[Source data]
********

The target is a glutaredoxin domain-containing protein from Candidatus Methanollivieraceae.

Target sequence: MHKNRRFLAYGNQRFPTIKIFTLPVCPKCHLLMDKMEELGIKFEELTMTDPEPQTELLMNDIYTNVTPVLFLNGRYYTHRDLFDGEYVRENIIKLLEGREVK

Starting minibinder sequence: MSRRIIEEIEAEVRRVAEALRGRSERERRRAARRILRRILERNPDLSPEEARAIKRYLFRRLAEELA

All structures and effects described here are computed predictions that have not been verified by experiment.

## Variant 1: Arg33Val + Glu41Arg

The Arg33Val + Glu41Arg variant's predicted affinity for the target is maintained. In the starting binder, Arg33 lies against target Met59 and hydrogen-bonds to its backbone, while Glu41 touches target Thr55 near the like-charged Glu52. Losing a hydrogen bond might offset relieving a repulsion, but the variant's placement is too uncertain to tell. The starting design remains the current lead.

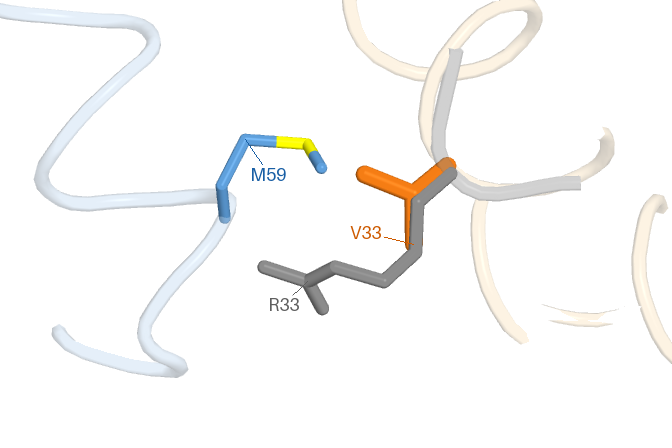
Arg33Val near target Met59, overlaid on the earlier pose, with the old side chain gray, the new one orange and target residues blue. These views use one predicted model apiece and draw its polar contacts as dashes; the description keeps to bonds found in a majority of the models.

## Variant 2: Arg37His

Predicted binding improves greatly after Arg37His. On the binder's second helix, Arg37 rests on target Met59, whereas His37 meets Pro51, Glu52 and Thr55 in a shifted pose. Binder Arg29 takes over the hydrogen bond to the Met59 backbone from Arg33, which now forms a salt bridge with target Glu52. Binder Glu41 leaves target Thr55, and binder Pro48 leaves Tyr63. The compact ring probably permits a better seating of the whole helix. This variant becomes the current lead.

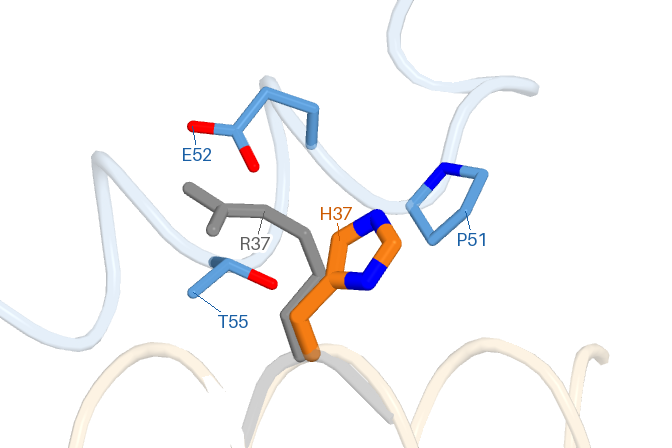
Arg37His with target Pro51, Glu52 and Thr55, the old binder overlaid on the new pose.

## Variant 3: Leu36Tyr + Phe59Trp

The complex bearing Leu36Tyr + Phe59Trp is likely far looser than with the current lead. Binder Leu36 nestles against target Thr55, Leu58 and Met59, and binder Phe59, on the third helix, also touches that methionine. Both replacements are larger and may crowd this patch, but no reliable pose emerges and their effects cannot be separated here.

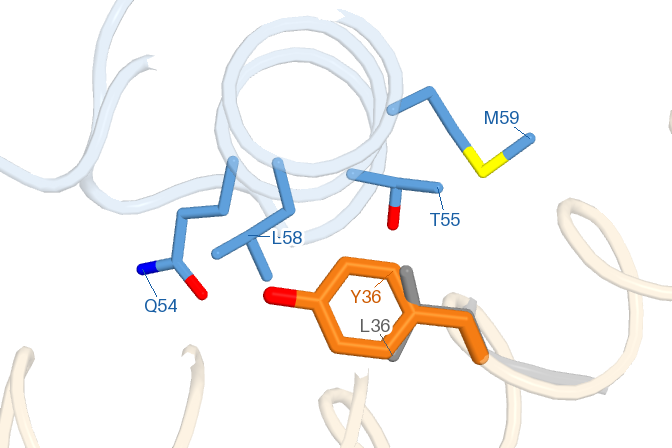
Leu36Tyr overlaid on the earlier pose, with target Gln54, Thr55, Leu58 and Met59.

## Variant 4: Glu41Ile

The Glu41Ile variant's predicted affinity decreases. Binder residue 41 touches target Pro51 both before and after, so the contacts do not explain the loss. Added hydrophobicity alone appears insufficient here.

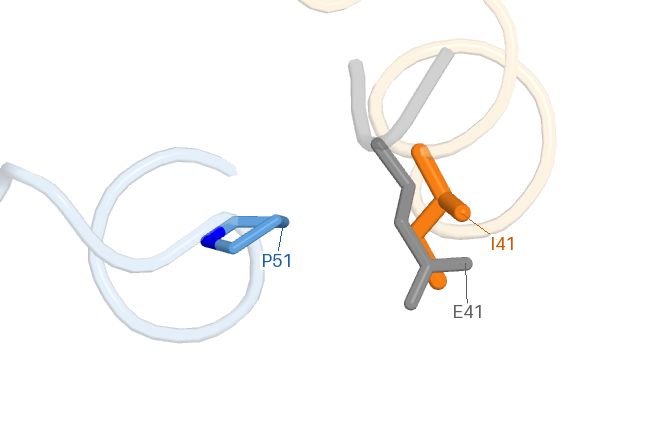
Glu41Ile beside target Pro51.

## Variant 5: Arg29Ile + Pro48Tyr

********

Work order - Every line above that holds the string "against" should be returned.

Exercise result -
The Arg33Val + Glu41Arg variant's predicted affinity for the target is maintained. In the starting binder, Arg33 lies against target Met59 and hydrogen-bonds to its backbone, while Glu41 touches target Thr55 near the like-charged Glu52. Losing a hydrogen bond might offset relieving a repulsion, but the variant's placement is too uncertain to tell. The starting design remains the current lead.
The complex bearing Leu36Tyr + Phe59Trp is likely far looser than with the current lead. Binder Leu36 nestles against target Thr55, Leu58 and Met59, and binder Phe59, on the third helix, also touches that methionine. Both replacements are larger and may crowd this patch, but no reliable pose emerges and their effects cannot be separated here.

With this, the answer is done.